(Material for this exercise)
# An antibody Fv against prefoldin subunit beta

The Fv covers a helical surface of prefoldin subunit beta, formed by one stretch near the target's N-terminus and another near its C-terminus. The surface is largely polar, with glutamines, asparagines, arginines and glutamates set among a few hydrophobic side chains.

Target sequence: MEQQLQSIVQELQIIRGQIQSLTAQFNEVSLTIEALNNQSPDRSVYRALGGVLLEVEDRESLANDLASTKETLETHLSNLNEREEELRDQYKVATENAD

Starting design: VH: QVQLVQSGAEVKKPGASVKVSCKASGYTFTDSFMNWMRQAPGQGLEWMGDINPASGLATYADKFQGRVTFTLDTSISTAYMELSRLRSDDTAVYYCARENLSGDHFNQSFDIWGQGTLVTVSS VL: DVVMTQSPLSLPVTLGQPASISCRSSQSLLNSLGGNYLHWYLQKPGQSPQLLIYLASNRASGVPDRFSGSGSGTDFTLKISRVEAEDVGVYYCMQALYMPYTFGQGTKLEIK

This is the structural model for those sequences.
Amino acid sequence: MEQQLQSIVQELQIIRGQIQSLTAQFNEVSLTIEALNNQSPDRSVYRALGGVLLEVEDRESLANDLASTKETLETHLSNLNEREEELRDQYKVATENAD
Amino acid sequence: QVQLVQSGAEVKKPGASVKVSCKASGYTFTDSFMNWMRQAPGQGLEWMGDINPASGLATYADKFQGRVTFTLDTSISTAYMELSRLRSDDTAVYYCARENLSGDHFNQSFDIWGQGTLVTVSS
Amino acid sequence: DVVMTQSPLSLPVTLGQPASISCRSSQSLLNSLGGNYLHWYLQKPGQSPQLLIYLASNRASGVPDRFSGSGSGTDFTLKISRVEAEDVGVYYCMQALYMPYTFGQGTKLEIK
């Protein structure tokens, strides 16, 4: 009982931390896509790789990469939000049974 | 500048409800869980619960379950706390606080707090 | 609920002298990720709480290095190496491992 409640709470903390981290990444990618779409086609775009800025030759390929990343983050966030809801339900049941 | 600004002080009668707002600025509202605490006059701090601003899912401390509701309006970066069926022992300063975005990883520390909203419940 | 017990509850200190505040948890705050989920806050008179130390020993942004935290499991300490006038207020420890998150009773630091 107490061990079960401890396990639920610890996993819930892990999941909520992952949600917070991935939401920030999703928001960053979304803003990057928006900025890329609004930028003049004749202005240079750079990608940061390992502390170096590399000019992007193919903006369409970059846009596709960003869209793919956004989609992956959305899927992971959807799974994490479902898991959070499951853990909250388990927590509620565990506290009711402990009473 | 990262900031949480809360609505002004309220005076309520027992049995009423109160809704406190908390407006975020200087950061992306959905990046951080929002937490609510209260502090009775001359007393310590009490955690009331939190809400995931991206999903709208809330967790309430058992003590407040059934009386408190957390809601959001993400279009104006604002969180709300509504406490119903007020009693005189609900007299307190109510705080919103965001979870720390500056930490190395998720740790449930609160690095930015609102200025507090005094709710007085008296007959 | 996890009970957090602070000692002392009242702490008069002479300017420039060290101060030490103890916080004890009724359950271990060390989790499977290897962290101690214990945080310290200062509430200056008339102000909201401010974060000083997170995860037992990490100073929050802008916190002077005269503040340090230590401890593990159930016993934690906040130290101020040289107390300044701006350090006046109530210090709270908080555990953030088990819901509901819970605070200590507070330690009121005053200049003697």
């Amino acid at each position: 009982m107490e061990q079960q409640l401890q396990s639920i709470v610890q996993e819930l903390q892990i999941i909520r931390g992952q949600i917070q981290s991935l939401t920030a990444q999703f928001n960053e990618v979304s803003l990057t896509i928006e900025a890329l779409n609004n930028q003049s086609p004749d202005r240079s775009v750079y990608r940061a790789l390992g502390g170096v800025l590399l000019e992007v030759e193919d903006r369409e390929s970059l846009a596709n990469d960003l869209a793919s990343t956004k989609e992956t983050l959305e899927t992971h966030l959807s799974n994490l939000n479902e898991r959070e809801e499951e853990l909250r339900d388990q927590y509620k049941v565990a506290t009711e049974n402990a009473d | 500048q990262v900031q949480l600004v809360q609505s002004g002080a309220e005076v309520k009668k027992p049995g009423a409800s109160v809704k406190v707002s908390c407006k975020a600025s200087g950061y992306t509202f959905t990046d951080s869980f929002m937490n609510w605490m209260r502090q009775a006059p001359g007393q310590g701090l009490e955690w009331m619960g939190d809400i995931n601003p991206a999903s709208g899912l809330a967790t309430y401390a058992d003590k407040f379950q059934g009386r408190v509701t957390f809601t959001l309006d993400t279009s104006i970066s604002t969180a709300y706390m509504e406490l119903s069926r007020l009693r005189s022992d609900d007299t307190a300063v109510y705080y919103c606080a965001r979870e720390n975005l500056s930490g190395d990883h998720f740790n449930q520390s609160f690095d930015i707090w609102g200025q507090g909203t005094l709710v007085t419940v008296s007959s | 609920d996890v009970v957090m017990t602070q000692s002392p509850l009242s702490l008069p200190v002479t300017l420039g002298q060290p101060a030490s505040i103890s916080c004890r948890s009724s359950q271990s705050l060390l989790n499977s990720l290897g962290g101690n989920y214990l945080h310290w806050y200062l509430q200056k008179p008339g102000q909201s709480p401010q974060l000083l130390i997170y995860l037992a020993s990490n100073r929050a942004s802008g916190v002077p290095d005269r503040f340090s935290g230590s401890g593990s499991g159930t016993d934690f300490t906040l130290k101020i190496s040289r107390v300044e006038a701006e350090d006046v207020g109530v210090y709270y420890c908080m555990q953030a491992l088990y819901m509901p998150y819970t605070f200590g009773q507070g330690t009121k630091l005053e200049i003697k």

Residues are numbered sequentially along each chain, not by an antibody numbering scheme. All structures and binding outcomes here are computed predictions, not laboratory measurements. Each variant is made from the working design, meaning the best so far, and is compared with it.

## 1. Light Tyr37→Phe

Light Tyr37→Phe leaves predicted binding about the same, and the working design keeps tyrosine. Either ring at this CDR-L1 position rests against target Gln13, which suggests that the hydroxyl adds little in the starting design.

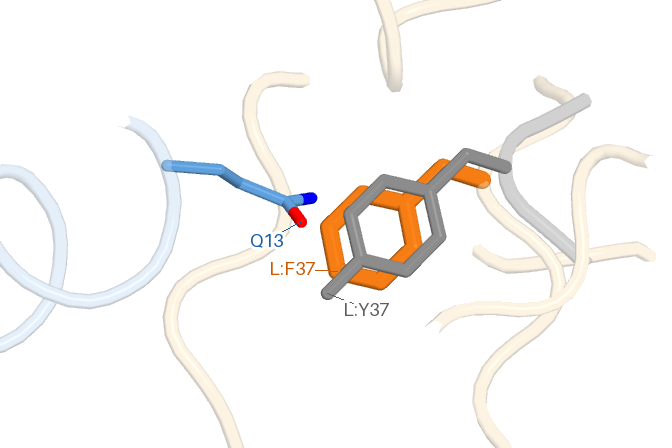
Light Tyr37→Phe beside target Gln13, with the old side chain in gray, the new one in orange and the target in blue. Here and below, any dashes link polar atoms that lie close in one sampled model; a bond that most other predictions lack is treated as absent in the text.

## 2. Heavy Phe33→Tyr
(End Material for this exercise)
Directions: After identifying the lines above that contain "model", copy each one.

Solved problem:
This is the structural model for those sequences.
Light Tyr37→Phe beside target Gln13, with the old side chain in gray, the new one in orange and the target in blue. Here and below, any dashes link polar atoms that lie close in one sampled model; a bond that most other predictions lack is treated as absent in the text.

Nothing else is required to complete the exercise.